Problem to work on = Provide the count of lines below that include the word "bonds", without any accompanying remarks.

········

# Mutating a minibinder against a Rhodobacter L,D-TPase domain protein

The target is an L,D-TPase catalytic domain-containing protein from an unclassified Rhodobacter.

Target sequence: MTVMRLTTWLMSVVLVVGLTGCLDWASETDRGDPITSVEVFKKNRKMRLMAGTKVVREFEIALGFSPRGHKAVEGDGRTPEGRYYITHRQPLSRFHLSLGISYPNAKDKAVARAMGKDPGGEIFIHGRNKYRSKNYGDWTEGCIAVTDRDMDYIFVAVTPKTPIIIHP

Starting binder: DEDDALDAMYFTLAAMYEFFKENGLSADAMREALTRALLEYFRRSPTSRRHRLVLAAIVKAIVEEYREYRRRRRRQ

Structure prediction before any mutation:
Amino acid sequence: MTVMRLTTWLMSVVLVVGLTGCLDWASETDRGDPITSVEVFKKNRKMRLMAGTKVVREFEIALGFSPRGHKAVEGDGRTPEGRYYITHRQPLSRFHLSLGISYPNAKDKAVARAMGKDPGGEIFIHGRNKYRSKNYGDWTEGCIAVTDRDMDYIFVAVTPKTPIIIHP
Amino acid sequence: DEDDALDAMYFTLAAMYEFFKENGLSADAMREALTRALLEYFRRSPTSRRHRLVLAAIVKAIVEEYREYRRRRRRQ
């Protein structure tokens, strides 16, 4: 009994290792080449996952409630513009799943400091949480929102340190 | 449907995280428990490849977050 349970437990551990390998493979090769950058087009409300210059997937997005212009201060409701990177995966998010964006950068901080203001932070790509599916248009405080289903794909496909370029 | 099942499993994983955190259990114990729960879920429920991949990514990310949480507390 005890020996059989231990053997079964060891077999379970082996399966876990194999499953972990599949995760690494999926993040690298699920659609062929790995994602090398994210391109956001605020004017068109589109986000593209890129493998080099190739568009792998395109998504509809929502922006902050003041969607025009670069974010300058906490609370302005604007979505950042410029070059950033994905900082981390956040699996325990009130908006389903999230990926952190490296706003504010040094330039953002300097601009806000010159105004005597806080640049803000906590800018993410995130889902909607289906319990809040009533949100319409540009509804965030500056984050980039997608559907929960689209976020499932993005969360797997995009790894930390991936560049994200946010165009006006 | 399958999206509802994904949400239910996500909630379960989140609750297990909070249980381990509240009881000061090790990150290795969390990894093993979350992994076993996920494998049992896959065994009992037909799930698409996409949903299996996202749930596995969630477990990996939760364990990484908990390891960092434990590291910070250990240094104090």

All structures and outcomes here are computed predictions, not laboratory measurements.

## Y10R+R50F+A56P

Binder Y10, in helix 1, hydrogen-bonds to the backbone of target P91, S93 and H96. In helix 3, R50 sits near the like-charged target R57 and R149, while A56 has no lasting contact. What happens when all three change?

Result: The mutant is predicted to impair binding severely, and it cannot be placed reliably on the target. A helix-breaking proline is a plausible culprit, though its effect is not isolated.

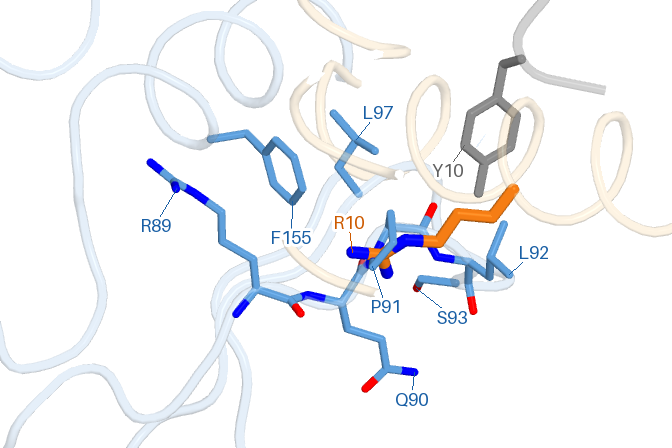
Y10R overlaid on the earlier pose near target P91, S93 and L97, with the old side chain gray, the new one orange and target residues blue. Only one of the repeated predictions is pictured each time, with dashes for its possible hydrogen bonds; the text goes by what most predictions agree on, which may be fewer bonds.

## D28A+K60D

········

Solution to this problem = 2